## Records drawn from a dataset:
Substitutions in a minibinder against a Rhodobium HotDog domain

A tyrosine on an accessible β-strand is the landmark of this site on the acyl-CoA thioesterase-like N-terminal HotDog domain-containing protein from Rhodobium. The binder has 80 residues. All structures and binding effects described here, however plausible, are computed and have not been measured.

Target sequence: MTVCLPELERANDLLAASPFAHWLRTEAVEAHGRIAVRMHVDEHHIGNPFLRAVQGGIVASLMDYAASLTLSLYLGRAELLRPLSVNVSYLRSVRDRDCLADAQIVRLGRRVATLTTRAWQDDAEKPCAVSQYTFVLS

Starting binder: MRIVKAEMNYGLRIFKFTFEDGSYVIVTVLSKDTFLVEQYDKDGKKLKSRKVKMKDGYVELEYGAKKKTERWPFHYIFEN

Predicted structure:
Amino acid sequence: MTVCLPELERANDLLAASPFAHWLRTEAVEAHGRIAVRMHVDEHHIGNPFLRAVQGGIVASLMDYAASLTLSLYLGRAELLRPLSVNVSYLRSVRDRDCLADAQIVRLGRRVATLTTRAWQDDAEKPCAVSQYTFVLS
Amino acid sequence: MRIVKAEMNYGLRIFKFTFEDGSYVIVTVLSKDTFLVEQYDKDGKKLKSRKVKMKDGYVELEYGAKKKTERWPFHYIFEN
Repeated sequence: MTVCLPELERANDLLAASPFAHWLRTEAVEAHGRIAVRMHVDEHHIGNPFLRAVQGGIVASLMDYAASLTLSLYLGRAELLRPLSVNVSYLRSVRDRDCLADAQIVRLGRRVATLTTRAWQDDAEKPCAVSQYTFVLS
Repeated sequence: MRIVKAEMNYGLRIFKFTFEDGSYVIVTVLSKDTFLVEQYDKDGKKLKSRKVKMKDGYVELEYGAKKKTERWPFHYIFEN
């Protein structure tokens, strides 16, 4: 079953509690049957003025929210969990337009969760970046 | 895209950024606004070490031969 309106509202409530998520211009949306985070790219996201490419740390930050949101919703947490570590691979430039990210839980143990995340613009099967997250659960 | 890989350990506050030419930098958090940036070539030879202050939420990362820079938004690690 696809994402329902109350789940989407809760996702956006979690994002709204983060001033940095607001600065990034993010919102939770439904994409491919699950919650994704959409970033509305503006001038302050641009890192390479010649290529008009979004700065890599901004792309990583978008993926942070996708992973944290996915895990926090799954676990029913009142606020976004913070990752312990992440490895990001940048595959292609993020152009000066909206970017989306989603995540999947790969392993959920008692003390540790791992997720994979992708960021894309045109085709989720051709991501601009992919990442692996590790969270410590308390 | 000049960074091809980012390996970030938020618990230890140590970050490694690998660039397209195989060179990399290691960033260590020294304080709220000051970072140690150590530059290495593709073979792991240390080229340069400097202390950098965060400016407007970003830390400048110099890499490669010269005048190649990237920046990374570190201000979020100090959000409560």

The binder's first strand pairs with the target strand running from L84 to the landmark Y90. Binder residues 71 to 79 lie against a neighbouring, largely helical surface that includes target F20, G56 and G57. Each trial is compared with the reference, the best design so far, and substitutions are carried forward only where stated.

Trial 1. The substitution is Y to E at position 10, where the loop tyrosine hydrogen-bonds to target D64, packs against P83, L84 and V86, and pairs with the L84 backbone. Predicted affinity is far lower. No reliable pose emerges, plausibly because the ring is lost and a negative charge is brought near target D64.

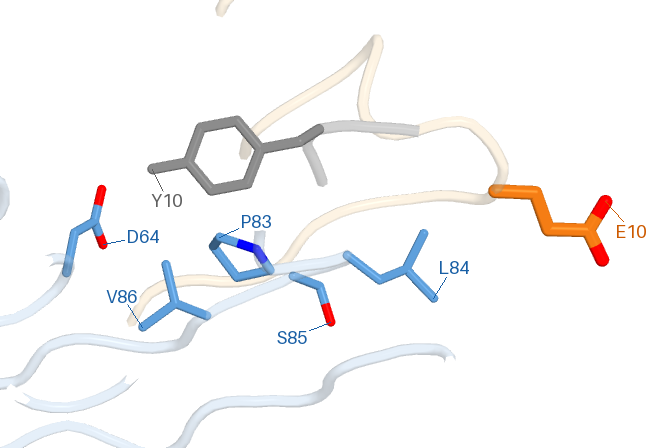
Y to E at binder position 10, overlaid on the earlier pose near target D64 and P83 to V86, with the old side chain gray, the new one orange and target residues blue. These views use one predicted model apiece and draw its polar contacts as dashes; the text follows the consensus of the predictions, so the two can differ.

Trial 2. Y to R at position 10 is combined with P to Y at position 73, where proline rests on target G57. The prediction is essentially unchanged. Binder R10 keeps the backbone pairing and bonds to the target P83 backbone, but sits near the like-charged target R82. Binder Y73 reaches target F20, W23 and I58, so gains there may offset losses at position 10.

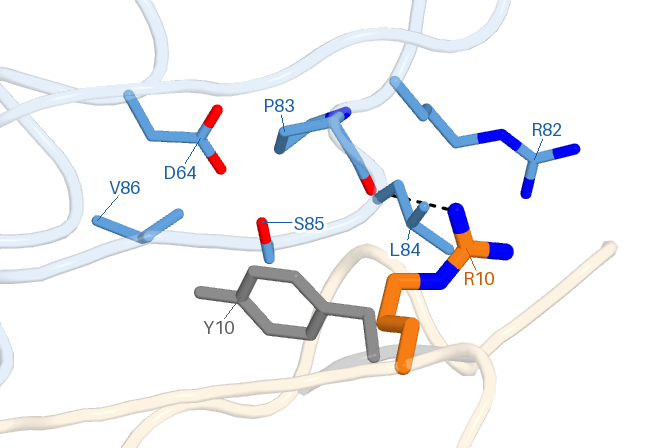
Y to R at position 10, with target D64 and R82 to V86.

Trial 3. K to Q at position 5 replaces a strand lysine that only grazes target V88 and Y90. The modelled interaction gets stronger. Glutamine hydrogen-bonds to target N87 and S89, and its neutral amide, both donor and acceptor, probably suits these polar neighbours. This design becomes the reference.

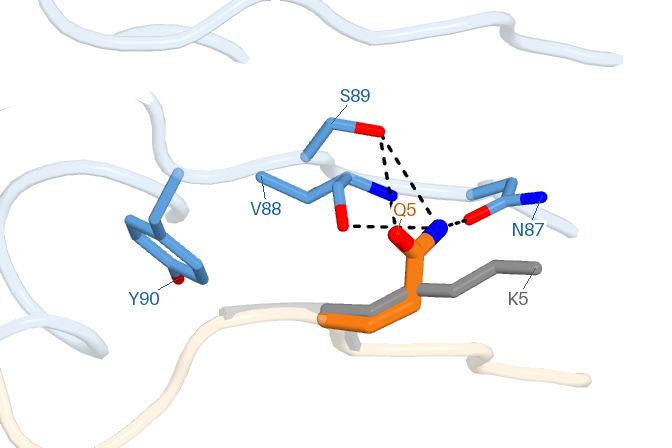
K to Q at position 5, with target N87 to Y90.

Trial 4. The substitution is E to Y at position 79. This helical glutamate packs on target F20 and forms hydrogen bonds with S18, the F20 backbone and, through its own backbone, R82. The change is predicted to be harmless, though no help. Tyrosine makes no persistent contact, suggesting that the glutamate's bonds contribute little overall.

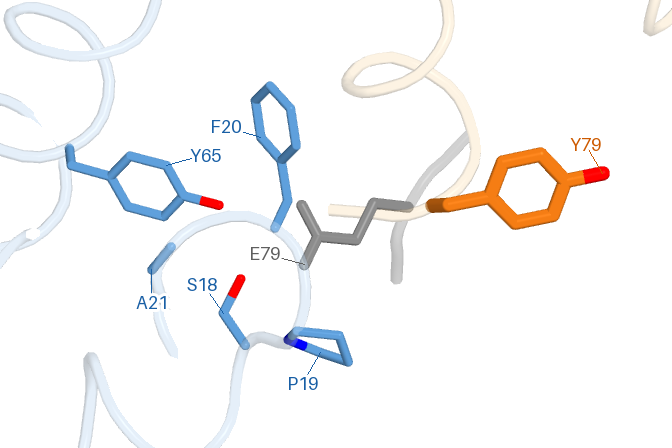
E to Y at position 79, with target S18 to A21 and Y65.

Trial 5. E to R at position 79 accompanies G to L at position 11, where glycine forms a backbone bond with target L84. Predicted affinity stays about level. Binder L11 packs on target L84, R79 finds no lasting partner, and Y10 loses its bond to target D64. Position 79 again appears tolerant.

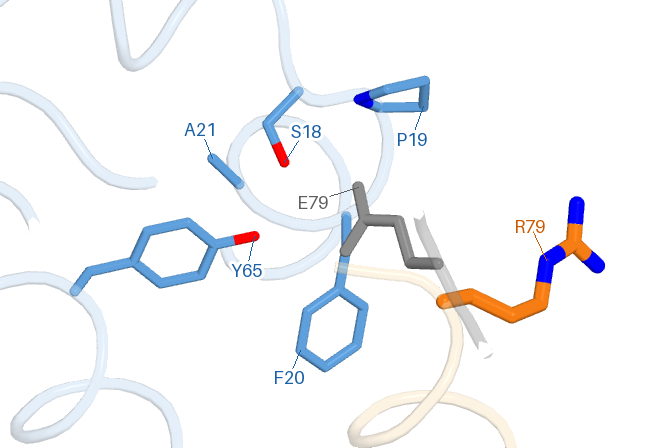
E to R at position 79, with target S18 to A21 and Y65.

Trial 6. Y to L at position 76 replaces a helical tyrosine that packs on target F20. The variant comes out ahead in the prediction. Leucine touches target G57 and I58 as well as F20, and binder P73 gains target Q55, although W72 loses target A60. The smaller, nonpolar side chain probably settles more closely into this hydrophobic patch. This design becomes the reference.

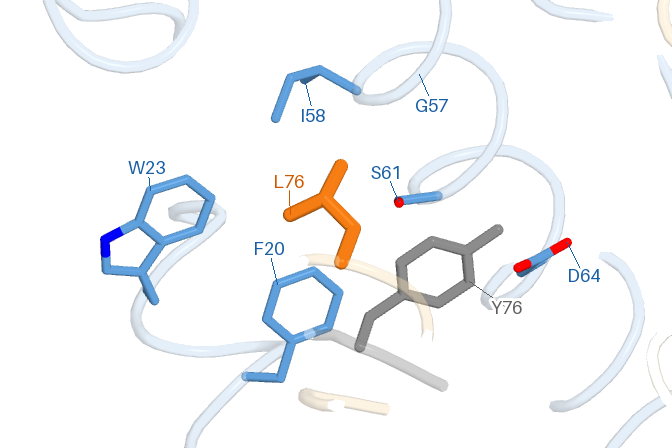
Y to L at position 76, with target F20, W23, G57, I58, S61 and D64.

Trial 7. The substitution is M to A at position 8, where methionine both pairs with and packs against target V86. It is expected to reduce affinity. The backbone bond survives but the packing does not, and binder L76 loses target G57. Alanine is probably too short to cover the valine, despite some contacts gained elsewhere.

## Task prompt:
Print all the records again exactly; do not include any picture.

## Answer for the task:
Substitutions in a minibinder against a Rhodobium HotDog domain

A tyrosine on an accessible β-strand is the landmark of this site on the acyl-CoA thioesterase-like N-terminal HotDog domain-containing protein from Rhodobium. The binder has 80 residues. All structures and binding effects described here, however plausible, are computed and have not been measured.

Target sequence: MTVCLPELERANDLLAASPFAHWLRTEAVEAHGRIAVRMHVDEHHIGNPFLRAVQGGIVASLMDYAASLTLSLYLGRAELLRPLSVNVSYLRSVRDRDCLADAQIVRLGRRVATLTTRAWQDDAEKPCAVSQYTFVLS

Starting binder: MRIVKAEMNYGLRIFKFTFEDGSYVIVTVLSKDTFLVEQYDKDGKKLKSRKVKMKDGYVELEYGAKKKTERWPFHYIFEN

Predicted structure:
Amino acid sequence: MTVCLPELERANDLLAASPFAHWLRTEAVEAHGRIAVRMHVDEHHIGNPFLRAVQGGIVASLMDYAASLTLSLYLGRAELLRPLSVNVSYLRSVRDRDCLADAQIVRLGRRVATLTTRAWQDDAEKPCAVSQYTFVLS
Amino acid sequence: MRIVKAEMNYGLRIFKFTFEDGSYVIVTVLSKDTFLVEQYDKDGKKLKSRKVKMKDGYVELEYGAKKKTERWPFHYIFEN
Repeated sequence: MTVCLPELERANDLLAASPFAHWLRTEAVEAHGRIAVRMHVDEHHIGNPFLRAVQGGIVASLMDYAASLTLSLYLGRAELLRPLSVNVSYLRSVRDRDCLADAQIVRLGRRVATLTTRAWQDDAEKPCAVSQYTFVLS
Repeated sequence: MRIVKAEMNYGLRIFKFTFEDGSYVIVTVLSKDTFLVEQYDKDGKKLKSRKVKMKDGYVELEYGAKKKTERWPFHYIFEN
């Protein structure tokens, strides 16, 4: 079953509690049957003025929210969990337009969760970046 | 895209950024606004070490031969 309106509202409530998520211009949306985070790219996201490419740390930050949101919703947490570590691979430039990210839980143990995340613009099967997250659960 | 890989350990506050030419930098958090940036070539030879202050939420990362820079938004690690 696809994402329902109350789940989407809760996702956006979690994002709204983060001033940095607001600065990034993010919102939770439904994409491919699950919650994704959409970033509305503006001038302050641009890192390479010649290529008009979004700065890599901004792309990583978008993926942070996708992973944290996915895990926090799954676990029913009142606020976004913070990752312990992440490895990001940048595959292609993020152009000066909206970017989306989603995540999947790969392993959920008692003390540790791992997720994979992708960021894309045109085709989720051709991501601009992919990442692996590790969270410590308390 | 000049960074091809980012390996970030938020618990230890140590970050490694690998660039397209195989060179990399290691960033260590020294304080709220000051970072140690150590530059290495593709073979792991240390080229340069400097202390950098965060400016407007970003830390400048110099890499490669010269005048190649990237920046990374570190201000979020100090959000409560």

The binder's first strand pairs with the target strand running from L84 to the landmark Y90. Binder residues 71 to 79 lie against a neighbouring, largely helical surface that includes target F20, G56 and G57. Each trial is compared with the reference, the best design so far, and substitutions are carried forward only where stated.

Trial 1. The substitution is Y to E at position 10, where the loop tyrosine hydrogen-bonds to target D64, packs against P83, L84 and V86, and pairs with the L84 backbone. Predicted affinity is far lower. No reliable pose emerges, plausibly because the ring is lost and a negative charge is brought near target D64.

Y to E at binder position 10, overlaid on the earlier pose near target D64 and P83 to V86, with the old side chain gray, the new one orange and target residues blue. These views use one predicted model apiece and draw its polar contacts as dashes; the text follows the consensus of the predictions, so the two can differ.

Trial 2. Y to R at position 10 is combined with P to Y at position 73, where proline rests on target G57. The prediction is essentially unchanged. Binder R10 keeps the backbone pairing and bonds to the target P83 backbone, but sits near the like-charged target R82. Binder Y73 reaches target F20, W23 and I58, so gains there may offset losses at position 10.

Y to R at position 10, with target D64 and R82 to V86.

Trial 3. K to Q at position 5 replaces a strand lysine that only grazes target V88 and Y90. The modelled interaction gets stronger. Glutamine hydrogen-bonds to target N87 and S89, and its neutral amide, both donor and acceptor, probably suits these polar neighbours. This design becomes the reference.

K to Q at position 5, with target N87 to Y90.

Trial 4. The substitution is E to Y at position 79. This helical glutamate packs on target F20 and forms hydrogen bonds with S18, the F20 backbone and, through its own backbone, R82. The change is predicted to be harmless, though no help. Tyrosine makes no persistent contact, suggesting that the glutamate's bonds contribute little overall.

E to Y at position 79, with target S18 to A21 and Y65.

Trial 5. E to R at position 79 accompanies G to L at position 11, where glycine forms a backbone bond with target L84. Predicted affinity stays about level. Binder L11 packs on target L84, R79 finds no lasting partner, and Y10 loses its bond to target D64. Position 79 again appears tolerant.

E to R at position 79, with target S18 to A21 and Y65.

Trial 6. Y to L at position 76 replaces a helical tyrosine that packs on target F20. The variant comes out ahead in the prediction. Leucine touches target G57 and I58 as well as F20, and binder P73 gains target Q55, although W72 loses target A60. The smaller, nonpolar side chain probably settles more closely into this hydrophobic patch. This design becomes the reference.

Y to L at position 76, with target F20, W23, G57, I58, S61 and D64.

Trial 7. The substitution is M to A at position 8, where methionine both pairs with and packs against target V86. It is expected to reduce affinity. The backbone bond survives but the packing does not, and binder L76 loses target G57. Alanine is probably too short to cover the valine, despite some contacts gained elsewhere.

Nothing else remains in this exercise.